- _AIM OF THE TASK_
Find the word "like" in the data, then copy each line where it is found.

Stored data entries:
>>>>>

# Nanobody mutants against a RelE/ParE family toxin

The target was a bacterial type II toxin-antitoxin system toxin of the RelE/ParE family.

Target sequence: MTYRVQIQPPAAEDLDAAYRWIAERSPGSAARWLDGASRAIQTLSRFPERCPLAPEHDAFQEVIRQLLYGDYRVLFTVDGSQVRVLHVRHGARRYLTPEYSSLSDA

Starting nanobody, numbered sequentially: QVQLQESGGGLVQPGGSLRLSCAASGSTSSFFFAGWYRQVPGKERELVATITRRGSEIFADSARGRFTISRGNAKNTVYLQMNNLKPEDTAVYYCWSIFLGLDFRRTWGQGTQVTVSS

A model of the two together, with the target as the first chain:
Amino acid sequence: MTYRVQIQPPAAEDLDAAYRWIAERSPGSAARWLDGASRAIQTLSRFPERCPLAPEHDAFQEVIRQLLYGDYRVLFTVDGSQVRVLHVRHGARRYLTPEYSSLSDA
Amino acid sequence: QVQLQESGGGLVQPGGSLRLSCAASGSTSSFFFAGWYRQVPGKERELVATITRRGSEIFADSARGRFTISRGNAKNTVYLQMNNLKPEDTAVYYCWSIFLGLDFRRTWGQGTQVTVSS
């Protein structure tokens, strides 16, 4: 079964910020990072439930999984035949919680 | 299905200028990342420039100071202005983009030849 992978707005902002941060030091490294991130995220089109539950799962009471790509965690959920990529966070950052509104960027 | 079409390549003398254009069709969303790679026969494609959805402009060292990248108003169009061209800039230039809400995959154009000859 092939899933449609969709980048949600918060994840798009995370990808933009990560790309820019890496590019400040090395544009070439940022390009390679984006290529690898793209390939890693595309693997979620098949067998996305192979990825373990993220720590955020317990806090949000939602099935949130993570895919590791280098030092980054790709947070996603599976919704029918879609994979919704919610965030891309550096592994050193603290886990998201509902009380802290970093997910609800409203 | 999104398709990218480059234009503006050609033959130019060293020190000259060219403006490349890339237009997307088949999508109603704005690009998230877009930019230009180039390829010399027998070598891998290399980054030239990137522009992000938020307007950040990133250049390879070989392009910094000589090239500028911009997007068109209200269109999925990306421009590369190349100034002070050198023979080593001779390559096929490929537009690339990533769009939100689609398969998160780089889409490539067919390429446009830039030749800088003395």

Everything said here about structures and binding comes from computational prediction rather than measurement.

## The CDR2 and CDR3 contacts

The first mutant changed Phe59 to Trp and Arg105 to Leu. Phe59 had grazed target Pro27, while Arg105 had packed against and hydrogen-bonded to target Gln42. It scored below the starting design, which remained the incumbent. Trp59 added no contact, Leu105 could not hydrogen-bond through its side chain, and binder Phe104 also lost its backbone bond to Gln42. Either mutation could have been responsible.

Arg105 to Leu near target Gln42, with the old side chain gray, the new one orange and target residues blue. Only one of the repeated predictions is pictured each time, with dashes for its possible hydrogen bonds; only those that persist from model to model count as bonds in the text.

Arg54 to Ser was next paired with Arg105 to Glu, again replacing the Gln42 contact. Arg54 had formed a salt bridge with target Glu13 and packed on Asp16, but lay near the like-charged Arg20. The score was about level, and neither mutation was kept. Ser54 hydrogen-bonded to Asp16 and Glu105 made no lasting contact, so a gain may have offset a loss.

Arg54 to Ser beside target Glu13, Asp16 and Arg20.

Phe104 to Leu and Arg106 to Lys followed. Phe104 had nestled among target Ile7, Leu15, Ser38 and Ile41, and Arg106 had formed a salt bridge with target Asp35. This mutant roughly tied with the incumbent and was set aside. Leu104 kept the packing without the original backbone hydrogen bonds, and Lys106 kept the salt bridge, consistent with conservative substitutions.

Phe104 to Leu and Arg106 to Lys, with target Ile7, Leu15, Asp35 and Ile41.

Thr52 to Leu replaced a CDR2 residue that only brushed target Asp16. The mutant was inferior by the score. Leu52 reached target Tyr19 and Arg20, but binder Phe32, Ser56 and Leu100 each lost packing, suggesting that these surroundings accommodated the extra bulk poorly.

<<<<<
>>>>>

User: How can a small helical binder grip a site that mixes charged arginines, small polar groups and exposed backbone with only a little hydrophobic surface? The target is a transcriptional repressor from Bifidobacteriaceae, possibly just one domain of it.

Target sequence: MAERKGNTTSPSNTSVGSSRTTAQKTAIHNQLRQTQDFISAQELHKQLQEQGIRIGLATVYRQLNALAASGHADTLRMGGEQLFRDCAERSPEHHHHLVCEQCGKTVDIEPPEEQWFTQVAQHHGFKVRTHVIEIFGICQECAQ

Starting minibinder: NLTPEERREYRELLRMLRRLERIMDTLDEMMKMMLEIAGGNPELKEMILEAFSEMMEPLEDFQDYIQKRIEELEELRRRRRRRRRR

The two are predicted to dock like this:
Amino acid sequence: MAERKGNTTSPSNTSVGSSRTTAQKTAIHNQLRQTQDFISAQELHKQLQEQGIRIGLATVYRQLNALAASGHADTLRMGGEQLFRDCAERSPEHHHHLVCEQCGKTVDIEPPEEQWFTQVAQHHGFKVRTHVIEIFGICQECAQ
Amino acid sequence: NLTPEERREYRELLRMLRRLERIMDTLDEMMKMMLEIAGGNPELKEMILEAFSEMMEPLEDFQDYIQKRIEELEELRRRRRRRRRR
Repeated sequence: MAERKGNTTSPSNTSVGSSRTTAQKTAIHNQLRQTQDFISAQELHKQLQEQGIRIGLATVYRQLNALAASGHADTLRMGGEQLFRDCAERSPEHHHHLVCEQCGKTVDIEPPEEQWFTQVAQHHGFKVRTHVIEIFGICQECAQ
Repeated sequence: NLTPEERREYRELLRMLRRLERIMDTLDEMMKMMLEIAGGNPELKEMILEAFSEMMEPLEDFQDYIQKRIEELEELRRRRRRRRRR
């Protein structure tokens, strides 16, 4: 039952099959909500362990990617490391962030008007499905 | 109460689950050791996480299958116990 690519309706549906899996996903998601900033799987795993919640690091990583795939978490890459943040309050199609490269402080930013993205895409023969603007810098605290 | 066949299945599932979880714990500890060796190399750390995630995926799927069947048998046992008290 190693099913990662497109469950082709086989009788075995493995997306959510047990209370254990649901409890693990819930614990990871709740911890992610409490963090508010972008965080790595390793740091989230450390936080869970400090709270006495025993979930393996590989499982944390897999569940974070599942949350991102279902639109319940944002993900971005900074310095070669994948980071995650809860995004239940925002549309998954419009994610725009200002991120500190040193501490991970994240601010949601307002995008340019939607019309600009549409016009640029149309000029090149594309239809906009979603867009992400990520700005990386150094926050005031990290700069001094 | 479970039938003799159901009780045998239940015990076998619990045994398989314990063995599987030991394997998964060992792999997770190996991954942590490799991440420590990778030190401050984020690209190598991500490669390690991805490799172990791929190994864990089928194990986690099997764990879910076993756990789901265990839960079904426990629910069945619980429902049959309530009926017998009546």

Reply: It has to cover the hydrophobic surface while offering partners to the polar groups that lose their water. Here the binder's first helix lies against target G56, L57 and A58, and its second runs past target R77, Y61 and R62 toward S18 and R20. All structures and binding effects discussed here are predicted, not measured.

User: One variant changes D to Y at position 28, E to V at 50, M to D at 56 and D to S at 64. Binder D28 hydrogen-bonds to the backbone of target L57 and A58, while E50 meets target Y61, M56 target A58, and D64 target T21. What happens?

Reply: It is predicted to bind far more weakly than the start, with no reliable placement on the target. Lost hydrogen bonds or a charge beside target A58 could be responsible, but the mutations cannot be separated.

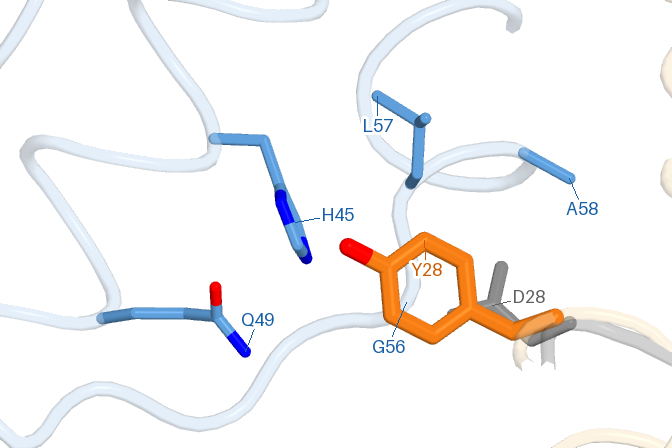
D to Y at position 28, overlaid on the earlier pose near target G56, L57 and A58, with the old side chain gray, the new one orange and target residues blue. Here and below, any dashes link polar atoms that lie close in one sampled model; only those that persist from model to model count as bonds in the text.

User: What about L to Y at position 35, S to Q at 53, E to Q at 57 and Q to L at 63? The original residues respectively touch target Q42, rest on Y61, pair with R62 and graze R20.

<<<<<

- _YOUR RESPONSE_
Arg54 to Ser was next paired with Arg105 to Glu, again replacing the Gln42 contact. Arg54 had formed a salt bridge with target Glu13 and packed on Asp16, but lay near the like-charged Arg20. The score was about level, and neither mutation was kept. Ser54 hydrogen-bonded to Asp16 and Glu105 made no lasting contact, so a gain may have offset a loss.
The two are predicted to dock like this:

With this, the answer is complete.